• [Description of the task] Print out each record below, unaltered and complete, without its images.

• [Entries taken from a collection]

*-*-*

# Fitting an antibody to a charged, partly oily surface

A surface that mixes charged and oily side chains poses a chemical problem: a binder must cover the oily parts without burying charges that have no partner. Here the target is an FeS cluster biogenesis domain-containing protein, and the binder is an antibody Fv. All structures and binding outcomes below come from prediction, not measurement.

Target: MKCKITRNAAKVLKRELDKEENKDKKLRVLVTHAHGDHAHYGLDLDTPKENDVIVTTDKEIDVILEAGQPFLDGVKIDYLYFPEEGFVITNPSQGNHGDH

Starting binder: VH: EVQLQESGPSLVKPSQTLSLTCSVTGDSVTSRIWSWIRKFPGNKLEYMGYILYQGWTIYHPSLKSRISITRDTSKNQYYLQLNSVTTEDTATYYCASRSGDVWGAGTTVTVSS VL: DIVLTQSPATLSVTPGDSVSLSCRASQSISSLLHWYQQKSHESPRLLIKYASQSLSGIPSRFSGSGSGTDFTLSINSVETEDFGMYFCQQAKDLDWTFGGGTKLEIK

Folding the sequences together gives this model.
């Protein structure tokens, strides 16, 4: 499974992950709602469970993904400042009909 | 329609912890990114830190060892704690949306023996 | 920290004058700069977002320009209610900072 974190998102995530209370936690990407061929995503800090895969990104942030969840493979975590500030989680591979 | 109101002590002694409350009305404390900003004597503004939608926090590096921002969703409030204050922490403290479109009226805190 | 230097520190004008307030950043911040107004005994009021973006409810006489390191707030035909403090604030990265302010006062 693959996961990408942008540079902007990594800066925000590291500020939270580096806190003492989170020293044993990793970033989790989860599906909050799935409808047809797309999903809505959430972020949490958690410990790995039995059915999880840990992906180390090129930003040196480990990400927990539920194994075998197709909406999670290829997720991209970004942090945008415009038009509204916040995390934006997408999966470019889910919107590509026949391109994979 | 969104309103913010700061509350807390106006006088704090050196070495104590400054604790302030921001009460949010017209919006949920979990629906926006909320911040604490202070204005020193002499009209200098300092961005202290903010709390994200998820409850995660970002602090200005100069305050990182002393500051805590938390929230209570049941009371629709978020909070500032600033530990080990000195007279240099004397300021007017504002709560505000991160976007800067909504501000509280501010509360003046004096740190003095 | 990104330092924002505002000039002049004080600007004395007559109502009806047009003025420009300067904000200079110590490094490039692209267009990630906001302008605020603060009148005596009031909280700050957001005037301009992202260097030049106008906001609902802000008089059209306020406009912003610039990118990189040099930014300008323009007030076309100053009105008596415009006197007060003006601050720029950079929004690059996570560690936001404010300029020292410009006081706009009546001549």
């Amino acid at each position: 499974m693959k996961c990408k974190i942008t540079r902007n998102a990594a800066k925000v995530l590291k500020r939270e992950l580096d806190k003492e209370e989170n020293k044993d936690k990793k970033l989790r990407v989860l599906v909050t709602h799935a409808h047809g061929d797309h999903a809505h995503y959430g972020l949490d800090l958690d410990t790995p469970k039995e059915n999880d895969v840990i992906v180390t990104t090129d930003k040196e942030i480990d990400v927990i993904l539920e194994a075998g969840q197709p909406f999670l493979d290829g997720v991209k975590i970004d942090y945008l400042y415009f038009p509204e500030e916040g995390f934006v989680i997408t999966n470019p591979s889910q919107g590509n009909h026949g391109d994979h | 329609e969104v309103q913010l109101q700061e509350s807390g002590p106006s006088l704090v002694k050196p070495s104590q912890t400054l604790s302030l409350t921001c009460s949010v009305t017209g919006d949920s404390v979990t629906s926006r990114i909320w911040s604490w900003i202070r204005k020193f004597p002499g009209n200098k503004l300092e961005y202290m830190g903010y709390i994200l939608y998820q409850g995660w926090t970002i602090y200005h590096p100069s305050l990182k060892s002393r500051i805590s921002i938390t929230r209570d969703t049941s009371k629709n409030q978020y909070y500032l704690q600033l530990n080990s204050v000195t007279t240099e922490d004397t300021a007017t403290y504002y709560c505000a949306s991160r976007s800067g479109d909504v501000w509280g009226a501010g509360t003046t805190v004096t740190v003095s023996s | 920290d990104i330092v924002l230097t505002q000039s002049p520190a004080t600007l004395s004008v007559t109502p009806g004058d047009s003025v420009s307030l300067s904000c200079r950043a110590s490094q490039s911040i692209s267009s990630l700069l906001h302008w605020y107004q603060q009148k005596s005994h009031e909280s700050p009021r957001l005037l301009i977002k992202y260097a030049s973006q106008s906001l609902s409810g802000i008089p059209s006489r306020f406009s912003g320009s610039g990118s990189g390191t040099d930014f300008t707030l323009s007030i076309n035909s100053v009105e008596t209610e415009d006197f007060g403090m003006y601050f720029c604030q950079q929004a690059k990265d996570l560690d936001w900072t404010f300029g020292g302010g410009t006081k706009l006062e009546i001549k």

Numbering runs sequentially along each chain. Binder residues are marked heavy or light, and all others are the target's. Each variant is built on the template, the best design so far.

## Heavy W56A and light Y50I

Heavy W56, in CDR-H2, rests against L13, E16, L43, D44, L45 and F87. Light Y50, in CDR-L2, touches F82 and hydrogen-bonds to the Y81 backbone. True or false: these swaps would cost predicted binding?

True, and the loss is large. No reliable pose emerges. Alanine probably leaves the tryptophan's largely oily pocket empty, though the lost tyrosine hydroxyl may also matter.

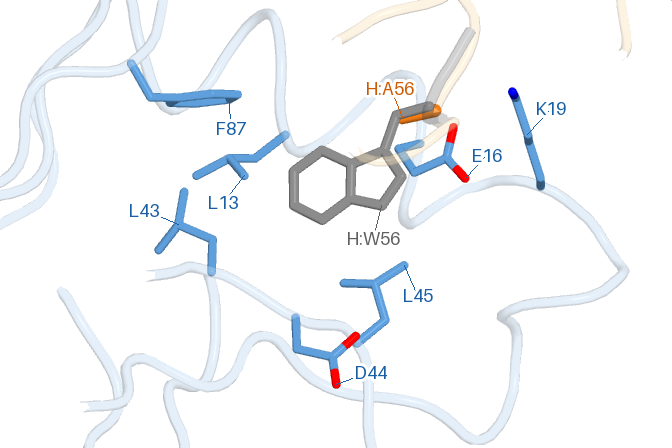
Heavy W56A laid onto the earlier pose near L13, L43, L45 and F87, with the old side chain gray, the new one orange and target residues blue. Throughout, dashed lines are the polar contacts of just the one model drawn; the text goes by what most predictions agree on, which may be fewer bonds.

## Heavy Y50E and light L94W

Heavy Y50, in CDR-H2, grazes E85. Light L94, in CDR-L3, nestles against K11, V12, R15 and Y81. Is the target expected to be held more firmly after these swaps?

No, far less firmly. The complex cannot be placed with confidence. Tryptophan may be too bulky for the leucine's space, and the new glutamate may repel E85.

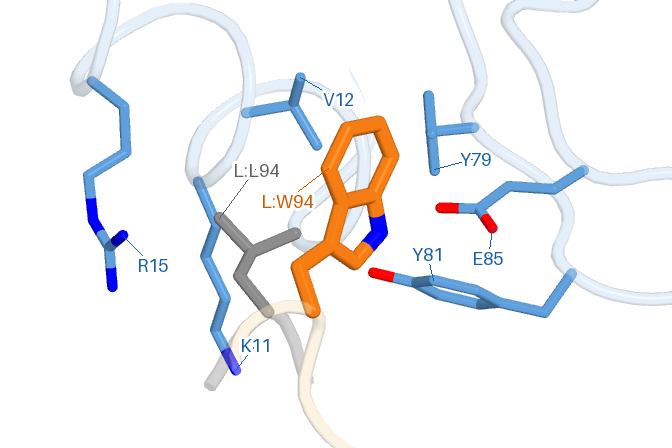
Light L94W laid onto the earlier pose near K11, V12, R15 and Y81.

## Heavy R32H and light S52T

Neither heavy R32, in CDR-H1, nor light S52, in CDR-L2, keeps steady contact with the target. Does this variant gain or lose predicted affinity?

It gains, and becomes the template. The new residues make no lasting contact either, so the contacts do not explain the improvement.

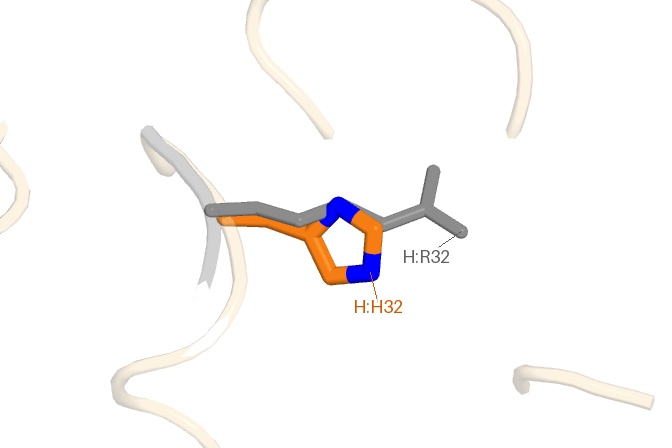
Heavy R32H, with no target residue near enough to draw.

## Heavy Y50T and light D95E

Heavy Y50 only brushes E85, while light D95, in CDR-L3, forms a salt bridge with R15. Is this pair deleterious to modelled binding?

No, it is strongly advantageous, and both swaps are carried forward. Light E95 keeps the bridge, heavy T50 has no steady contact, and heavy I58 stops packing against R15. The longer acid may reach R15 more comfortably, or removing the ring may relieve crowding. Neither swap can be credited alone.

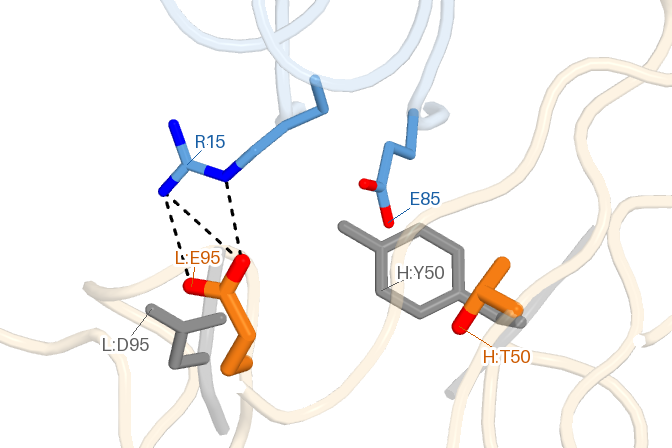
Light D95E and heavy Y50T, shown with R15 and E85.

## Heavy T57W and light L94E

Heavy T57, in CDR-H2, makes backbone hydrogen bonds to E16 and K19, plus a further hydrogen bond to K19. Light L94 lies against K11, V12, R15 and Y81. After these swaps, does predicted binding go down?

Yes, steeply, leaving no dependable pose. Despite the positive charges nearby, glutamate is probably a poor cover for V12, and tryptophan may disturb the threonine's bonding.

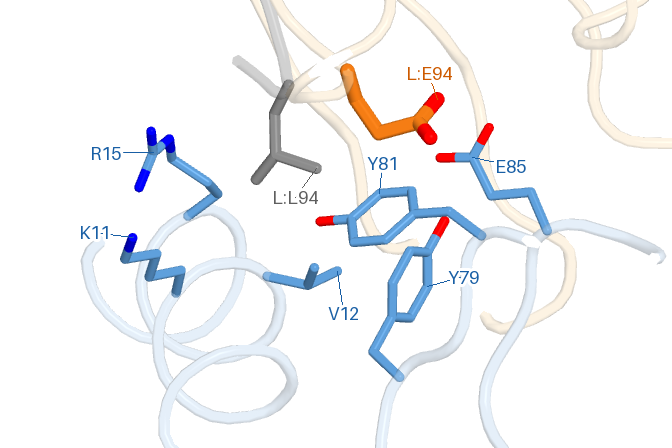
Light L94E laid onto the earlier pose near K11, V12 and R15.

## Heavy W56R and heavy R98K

*-*-*

• [Response]
# Fitting an antibody to a charged, partly oily surface

A surface that mixes charged and oily side chains poses a chemical problem: a binder must cover the oily parts without burying charges that have no partner. Here the target is an FeS cluster biogenesis domain-containing protein, and the binder is an antibody Fv. All structures and binding outcomes below come from prediction, not measurement.

Target: MKCKITRNAAKVLKRELDKEENKDKKLRVLVTHAHGDHAHYGLDLDTPKENDVIVTTDKEIDVILEAGQPFLDGVKIDYLYFPEEGFVITNPSQGNHGDH

Starting binder: VH: EVQLQESGPSLVKPSQTLSLTCSVTGDSVTSRIWSWIRKFPGNKLEYMGYILYQGWTIYHPSLKSRISITRDTSKNQYYLQLNSVTTEDTATYYCASRSGDVWGAGTTVTVSS VL: DIVLTQSPATLSVTPGDSVSLSCRASQSISSLLHWYQQKSHESPRLLIKYASQSLSGIPSRFSGSGSGTDFTLSINSVETEDFGMYFCQQAKDLDWTFGGGTKLEIK

Folding the sequences together gives this model.
């Protein structure tokens, strides 16, 4: 499974992950709602469970993904400042009909 | 329609912890990114830190060892704690949306023996 | 920290004058700069977002320009209610900072 974190998102995530209370936690990407061929995503800090895969990104942030969840493979975590500030989680591979 | 109101002590002694409350009305404390900003004597503004939608926090590096921002969703409030204050922490403290479109009226805190 | 230097520190004008307030950043911040107004005994009021973006409810006489390191707030035909403090604030990265302010006062 693959996961990408942008540079902007990594800066925000590291500020939270580096806190003492989170020293044993990793970033989790989860599906909050799935409808047809797309999903809505959430972020949490958690410990790995039995059915999880840990992906180390090129930003040196480990990400927990539920194994075998197709909406999670290829997720991209970004942090945008415009038009509204916040995390934006997408999966470019889910919107590509026949391109994979 | 969104309103913010700061509350807390106006006088704090050196070495104590400054604790302030921001009460949010017209919006949920979990629906926006909320911040604490202070204005020193002499009209200098300092961005202290903010709390994200998820409850995660970002602090200005100069305050990182002393500051805590938390929230209570049941009371629709978020909070500032600033530990080990000195007279240099004397300021007017504002709560505000991160976007800067909504501000509280501010509360003046004096740190003095 | 990104330092924002505002000039002049004080600007004395007559109502009806047009003025420009300067904000200079110590490094490039692209267009990630906001302008605020603060009148005596009031909280700050957001005037301009992202260097030049106008906001609902802000008089059209306020406009912003610039990118990189040099930014300008323009007030076309100053009105008596415009006197007060003006601050720029950079929004690059996570560690936001404010300029020292410009006081706009009546001549």
């Amino acid at each position: 499974m693959k996961c990408k974190i942008t540079r902007n998102a990594a800066k925000v995530l590291k500020r939270e992950l580096d806190k003492e209370e989170n020293k044993d936690k990793k970033l989790r990407v989860l599906v909050t709602h799935a409808h047809g061929d797309h999903a809505h995503y959430g972020l949490d800090l958690d410990t790995p469970k039995e059915n999880d895969v840990i992906v180390t990104t090129d930003k040196e942030i480990d990400v927990i993904l539920e194994a075998g969840q197709p909406f999670l493979d290829g997720v991209k975590i970004d942090y945008l400042y415009f038009p509204e500030e916040g995390f934006v989680i997408t999966n470019p591979s889910q919107g590509n009909h026949g391109d994979h | 329609e969104v309103q913010l109101q700061e509350s807390g002590p106006s006088l704090v002694k050196p070495s104590q912890t400054l604790s302030l409350t921001c009460s949010v009305t017209g919006d949920s404390v979990t629906s926006r990114i909320w911040s604490w900003i202070r204005k020193f004597p002499g009209n200098k503004l300092e961005y202290m830190g903010y709390i994200l939608y998820q409850g995660w926090t970002i602090y200005h590096p100069s305050l990182k060892s002393r500051i805590s921002i938390t929230r209570d969703t049941s009371k629709n409030q978020y909070y500032l704690q600033l530990n080990s204050v000195t007279t240099e922490d004397t300021a007017t403290y504002y709560c505000a949306s991160r976007s800067g479109d909504v501000w509280g009226a501010g509360t003046t805190v004096t740190v003095s023996s | 920290d990104i330092v924002l230097t505002q000039s002049p520190a004080t600007l004395s004008v007559t109502p009806g004058d047009s003025v420009s307030l300067s904000c200079r950043a110590s490094q490039s911040i692209s267009s990630l700069l906001h302008w605020y107004q603060q009148k005596s005994h009031e909280s700050p009021r957001l005037l301009i977002k992202y260097a030049s973006q106008s906001l609902s409810g802000i008089p059209s006489r306020f406009s912003g320009s610039g990118s990189g390191t040099d930014f300008t707030l323009s007030i076309n035909s100053v009105e008596t209610e415009d006197f007060g403090m003006y601050f720029c604030q950079q929004a690059k990265d996570l560690d936001w900072t404010f300029g020292g302010g410009t006081k706009l006062e009546i001549k």

Numbering runs sequentially along each chain. Binder residues are marked heavy or light, and all others are the target's. Each variant is built on the template, the best design so far.

## Heavy W56A and light Y50I

Heavy W56, in CDR-H2, rests against L13, E16, L43, D44, L45 and F87. Light Y50, in CDR-L2, touches F82 and hydrogen-bonds to the Y81 backbone. True or false: these swaps would cost predicted binding?

True, and the loss is large. No reliable pose emerges. Alanine probably leaves the tryptophan's largely oily pocket empty, though the lost tyrosine hydroxyl may also matter.

Heavy W56A laid onto the earlier pose near L13, L43, L45 and F87, with the old side chain gray, the new one orange and target residues blue. Throughout, dashed lines are the polar contacts of just the one model drawn; the text goes by what most predictions agree on, which may be fewer bonds.

## Heavy Y50E and light L94W

Heavy Y50, in CDR-H2, grazes E85. Light L94, in CDR-L3, nestles against K11, V12, R15 and Y81. Is the target expected to be held more firmly after these swaps?

No, far less firmly. The complex cannot be placed with confidence. Tryptophan may be too bulky for the leucine's space, and the new glutamate may repel E85.

Light L94W laid onto the earlier pose near K11, V12, R15 and Y81.

## Heavy R32H and light S52T

Neither heavy R32, in CDR-H1, nor light S52, in CDR-L2, keeps steady contact with the target. Does this variant gain or lose predicted affinity?

It gains, and becomes the template. The new residues make no lasting contact either, so the contacts do not explain the improvement.

Heavy R32H, with no target residue near enough to draw.

## Heavy Y50T and light D95E

Heavy Y50 only brushes E85, while light D95, in CDR-L3, forms a salt bridge with R15. Is this pair deleterious to modelled binding?

No, it is strongly advantageous, and both swaps are carried forward. Light E95 keeps the bridge, heavy T50 has no steady contact, and heavy I58 stops packing against R15. The longer acid may reach R15 more comfortably, or removing the ring may relieve crowding. Neither swap can be credited alone.

Light D95E and heavy Y50T, shown with R15 and E85.

## Heavy T57W and light L94E

Heavy T57, in CDR-H2, makes backbone hydrogen bonds to E16 and K19, plus a further hydrogen bond to K19. Light L94 lies against K11, V12, R15 and Y81. After these swaps, does predicted binding go down?

Yes, steeply, leaving no dependable pose. Despite the positive charges nearby, glutamate is probably a poor cover for V12, and tryptophan may disturb the threonine's bonding.

Light L94E laid onto the earlier pose near K11, V12 and R15.

## Heavy W56R and heavy R98K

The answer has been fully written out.